Outright Property Transfers
Although Proactive Medicaid planning often involves transfers of assets, you should generally avoid making outright transfers of property as part of this process. For instance, some people will simply put their property, including their homes, in their children's names and think they are completely protected. While such an outright transfer may prevent this property from being considered an available asset for Medicaid purposes, it raises a lot of other problems:
- Loss of Control: When you transfer property outright, even to someone you trust, you lose all control over how that property is used. In the worst case scenario, the people you transfer property to can take advantage of your trust for their own benefit. Sadly, many people have deeded their homes to family members in an attempt to protect that property only to be evicted or have it sold out from underneath them.
- Exposure to Creditors: When you transfer property to someone outright, that property gets exposed to the new owner's debts. For example, if you transfer a home to your child, that home could be taken by your child's creditors as part of a lawsuit If your child is married and later got divorced (which, sadly, a large number of married couples do) that property could even be awarded to an ex-spouse .
- Higher Taxes: When you transfer property to someone outright, that person receives a "carryover basis" for the purpose of calculating any taxable gain on a future sale. That means the new owner will likely pay higher income taxes on the sale of that property that could have been avoided if you transferred the property through other means, especially if the property has appreciated a great deal.

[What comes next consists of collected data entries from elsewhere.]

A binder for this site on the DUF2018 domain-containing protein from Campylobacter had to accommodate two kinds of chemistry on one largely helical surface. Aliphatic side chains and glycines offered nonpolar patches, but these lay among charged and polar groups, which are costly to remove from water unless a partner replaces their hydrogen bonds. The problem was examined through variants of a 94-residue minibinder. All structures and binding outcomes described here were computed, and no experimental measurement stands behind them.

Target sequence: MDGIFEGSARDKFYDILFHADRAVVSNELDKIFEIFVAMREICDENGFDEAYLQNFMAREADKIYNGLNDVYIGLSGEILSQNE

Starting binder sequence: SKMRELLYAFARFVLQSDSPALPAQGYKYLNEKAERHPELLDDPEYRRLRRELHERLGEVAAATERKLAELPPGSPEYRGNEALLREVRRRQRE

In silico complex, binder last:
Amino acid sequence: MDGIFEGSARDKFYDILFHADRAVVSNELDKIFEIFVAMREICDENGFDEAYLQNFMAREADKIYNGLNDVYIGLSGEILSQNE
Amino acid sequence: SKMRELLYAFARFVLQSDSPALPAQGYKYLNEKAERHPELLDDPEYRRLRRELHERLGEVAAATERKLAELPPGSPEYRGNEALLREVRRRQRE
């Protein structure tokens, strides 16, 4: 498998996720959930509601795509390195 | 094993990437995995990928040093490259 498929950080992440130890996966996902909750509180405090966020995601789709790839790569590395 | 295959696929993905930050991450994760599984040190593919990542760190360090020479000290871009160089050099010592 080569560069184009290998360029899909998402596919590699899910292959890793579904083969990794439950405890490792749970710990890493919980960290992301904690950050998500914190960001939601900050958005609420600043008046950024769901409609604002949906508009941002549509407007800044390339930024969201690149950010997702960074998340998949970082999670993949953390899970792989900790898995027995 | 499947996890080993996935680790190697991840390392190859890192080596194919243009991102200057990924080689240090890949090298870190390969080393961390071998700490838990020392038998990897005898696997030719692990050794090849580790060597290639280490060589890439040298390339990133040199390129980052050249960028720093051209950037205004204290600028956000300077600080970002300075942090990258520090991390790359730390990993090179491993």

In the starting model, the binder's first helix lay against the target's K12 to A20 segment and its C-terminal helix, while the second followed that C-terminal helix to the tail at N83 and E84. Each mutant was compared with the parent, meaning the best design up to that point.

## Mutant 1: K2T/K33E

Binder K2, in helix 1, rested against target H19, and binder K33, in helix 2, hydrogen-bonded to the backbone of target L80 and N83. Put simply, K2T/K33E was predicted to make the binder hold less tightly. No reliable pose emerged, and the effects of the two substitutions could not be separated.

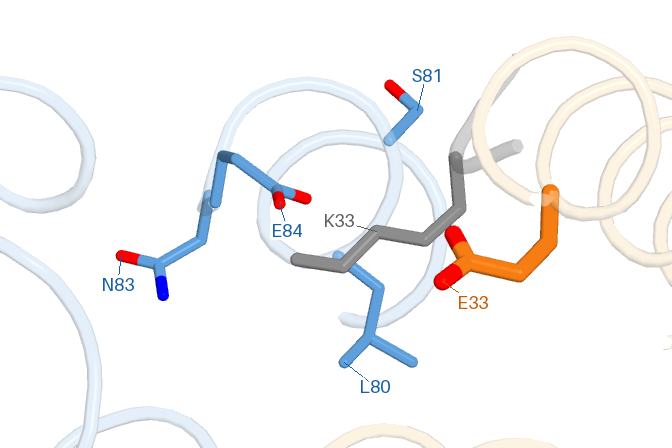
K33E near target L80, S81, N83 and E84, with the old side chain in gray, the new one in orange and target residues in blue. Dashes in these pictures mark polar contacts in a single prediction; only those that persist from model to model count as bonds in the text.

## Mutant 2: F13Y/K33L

Medicaid Asset Protection Trust
A better way to proactively plan for Medicaid is through a type of irrevocable trust that is often referred to as a Medicaid Asset Protection Trust. By transferring your property into an irrevocable trust, you remove it from Medicaid eligibility considerations just like when you transfer that property outright. Just like outright transfers, you can decide who benefits from the property in your trust. However, the trust avoids all the problems that outright transfers create. Your irrevocable trust agreement allows you to control how your beneficiaries use the property, both during your lifetime and after, which prevents waste or financial exploitation. Your irrevocable trust also protects this property from your beneficiaries' creditors. Unlike outright transfers, property contained within your irrevocable trust can receive a "stepped up" basis when you pass away, which means your beneficiaries may not have to pay any income taxes upon the sale of that property whatsoever
An irrevocable trust is more than just a Medicaid planning technique. This trust can serve as the foundation of your estate plan and the primary means for transferring your property. In addition to preserving your property from the costs of nursing home care and estate recovery, the irrevocable trust-based plan also avoids the potential problems associated with the probate process.